Sunday, October 19, 2014

Yesterday represented the epitome of a cold, soggy fall day. Only a week ago we had been enjoying extremely mild temperatures, albeit leavened with daily and seemingly-incessant rain events, the sun playing peek-a-boo, and now we are plunged once again into precipitant winter.

On yesterday's slog through the ravine, seeking out alternate trails to those we've become most familiar with over the past decades since they're now cut off from our access resulting from the removal of connecting bridges whose reappearance, we now understand, will be delayed until at least next spring, we were pursued by a number of our familiar little woodland acquaintances. Though they know full well where the usual cache places are where we deposit peanuts for them, some of the little creatures prefer to address us directly.

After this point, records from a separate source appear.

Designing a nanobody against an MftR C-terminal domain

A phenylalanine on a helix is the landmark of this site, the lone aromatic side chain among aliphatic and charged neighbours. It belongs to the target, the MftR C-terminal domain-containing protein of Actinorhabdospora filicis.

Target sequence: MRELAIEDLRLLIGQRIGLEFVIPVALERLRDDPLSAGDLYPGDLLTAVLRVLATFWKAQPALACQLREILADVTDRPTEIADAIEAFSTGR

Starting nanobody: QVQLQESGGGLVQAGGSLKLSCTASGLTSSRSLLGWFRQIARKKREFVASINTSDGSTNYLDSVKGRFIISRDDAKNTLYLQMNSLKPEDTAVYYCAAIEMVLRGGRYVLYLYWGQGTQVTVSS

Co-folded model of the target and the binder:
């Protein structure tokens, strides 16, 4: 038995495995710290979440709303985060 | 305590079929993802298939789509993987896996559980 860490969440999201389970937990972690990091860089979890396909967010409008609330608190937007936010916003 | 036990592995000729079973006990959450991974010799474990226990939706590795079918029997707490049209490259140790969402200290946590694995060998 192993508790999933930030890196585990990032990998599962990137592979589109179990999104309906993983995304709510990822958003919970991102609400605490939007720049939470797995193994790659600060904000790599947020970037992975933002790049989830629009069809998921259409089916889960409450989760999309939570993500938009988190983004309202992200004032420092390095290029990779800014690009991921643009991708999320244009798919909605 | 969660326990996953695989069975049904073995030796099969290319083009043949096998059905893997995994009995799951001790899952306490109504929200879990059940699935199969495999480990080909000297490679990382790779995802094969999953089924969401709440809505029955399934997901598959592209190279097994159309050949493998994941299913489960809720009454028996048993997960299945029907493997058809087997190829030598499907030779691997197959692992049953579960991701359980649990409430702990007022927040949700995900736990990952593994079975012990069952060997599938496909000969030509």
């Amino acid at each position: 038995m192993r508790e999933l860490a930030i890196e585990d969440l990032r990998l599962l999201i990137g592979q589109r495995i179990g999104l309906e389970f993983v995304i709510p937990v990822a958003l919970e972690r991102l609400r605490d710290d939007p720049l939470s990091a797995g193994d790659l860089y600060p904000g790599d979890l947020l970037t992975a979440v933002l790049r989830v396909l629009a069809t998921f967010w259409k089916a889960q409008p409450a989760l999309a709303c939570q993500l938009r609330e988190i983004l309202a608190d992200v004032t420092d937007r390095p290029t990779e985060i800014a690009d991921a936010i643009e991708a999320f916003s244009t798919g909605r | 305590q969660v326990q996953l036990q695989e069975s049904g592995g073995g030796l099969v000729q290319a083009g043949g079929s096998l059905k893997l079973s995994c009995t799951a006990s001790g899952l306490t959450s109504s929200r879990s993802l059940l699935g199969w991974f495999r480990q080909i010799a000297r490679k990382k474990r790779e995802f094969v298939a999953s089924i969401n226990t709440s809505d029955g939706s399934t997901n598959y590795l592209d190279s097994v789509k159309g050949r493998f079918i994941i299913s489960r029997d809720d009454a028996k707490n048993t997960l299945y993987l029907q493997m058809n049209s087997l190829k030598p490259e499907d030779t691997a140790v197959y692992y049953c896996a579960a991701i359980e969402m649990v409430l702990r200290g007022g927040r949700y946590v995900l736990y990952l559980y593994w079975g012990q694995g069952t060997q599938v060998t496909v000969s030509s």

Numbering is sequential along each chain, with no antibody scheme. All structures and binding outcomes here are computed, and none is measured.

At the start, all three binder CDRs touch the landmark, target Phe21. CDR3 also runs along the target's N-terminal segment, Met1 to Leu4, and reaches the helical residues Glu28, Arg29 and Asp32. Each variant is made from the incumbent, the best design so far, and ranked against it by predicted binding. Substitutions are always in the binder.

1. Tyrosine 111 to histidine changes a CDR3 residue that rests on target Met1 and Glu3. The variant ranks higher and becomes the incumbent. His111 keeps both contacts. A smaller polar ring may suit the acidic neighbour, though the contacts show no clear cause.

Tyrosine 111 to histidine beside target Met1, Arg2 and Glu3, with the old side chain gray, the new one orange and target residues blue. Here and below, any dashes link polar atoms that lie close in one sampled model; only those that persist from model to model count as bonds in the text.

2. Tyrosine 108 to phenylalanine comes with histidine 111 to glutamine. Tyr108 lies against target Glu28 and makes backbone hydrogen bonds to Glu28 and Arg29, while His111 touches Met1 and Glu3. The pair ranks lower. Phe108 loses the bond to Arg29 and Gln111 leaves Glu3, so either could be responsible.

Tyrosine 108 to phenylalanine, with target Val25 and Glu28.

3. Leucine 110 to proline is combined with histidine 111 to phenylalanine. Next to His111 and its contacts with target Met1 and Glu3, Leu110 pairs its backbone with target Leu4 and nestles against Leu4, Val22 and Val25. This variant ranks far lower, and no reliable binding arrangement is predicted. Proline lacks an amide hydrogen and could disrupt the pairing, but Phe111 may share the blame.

They're the ones we reward by the presentation of the largest peanuts in our daily collection. We're under no illusions that they evaluate the size and desirability of the peanuts they retrieve, although it's easy enough to do so by observing the elaborate convention they display for us, turning the peanuts in their shells over repeatedly in their clever little hands before finally making off with them. On the other hand, perhaps we're wrong, in not attributing to these small animals the ability to evaluate, since we're reluctant to attribute some form of reasoning to them, lest we be accused of equating their intelligence levels too close with that of humans and be guilty of charges of anthropomorphizing animals in the shadow of human attributes.

It always gives us great pleasure to see them. To see the trust they place in us. To see that they seem to recognize us, after prolonged exposure to our presence in their environment, and to understand however they arrive at that understanding, that we are habitually inclined to place out peanuts for their taking. It's our homage to the small animals who share the world with us, so to speak.


It all began when a small black squirrel first approached us enquiringly, coming very close to where we stood momentarily, descending the first long slope into the ravine, about fifteen years ago. I had a short while earlier noted the constant presence of a red squirrel on a protruding limb of the great pine that stood at the foot of the hill, and thought why not bring along a few peanuts and stick them in the crevices of the pine's rough bark?

Perhaps Stumpy, for that's what we named the small black squirrel without a tail, understood by observing us that we carried peanuts, or more likely smelled them around us and was bold enough to convey through his body language his expectation that he'd like some, too. A bond of recognition between us emerged, and from that time forward we would see him almost daily, often pursuing us through the wooded trails, seeking peanuts.


Our two little poodles at first would chase him, then becoming familiar with his pop-up presence, tended to simply ignore him and as for Stumpy, he might scramble off when Button or Riley took a run at him, but he would never go very far before impudently returning again, while our two companion dogs implied by their own body language that they would tolerate his brief presence.

Stumpy disappeared about three years ago, after we'd enjoyed years of mutual pleasure in one another's presence. Before he did, though, we became aware of the presence of yet another little stump-tailed black squirrel, in an entirely different area of the ravine, confusing it at first with Stumpy, only to realize that though this little fellow too behaved in a familiar manner soliciting peanuts, its actions were not quite as bold as Stumpy's. Our granddaughter named this one for us, as Stumpette, and from that time onward we always regarded her as Stumpy's female counterpart, though we never saw them together and their mutual tail-lessness was simply incidental.


Now, we've come to the conclusion that Stumpette too has finally passed on. We've been missing her presence for over a month. There's a note of sad loss there, because we miss them both, both with their own very idiosyncratic personalities.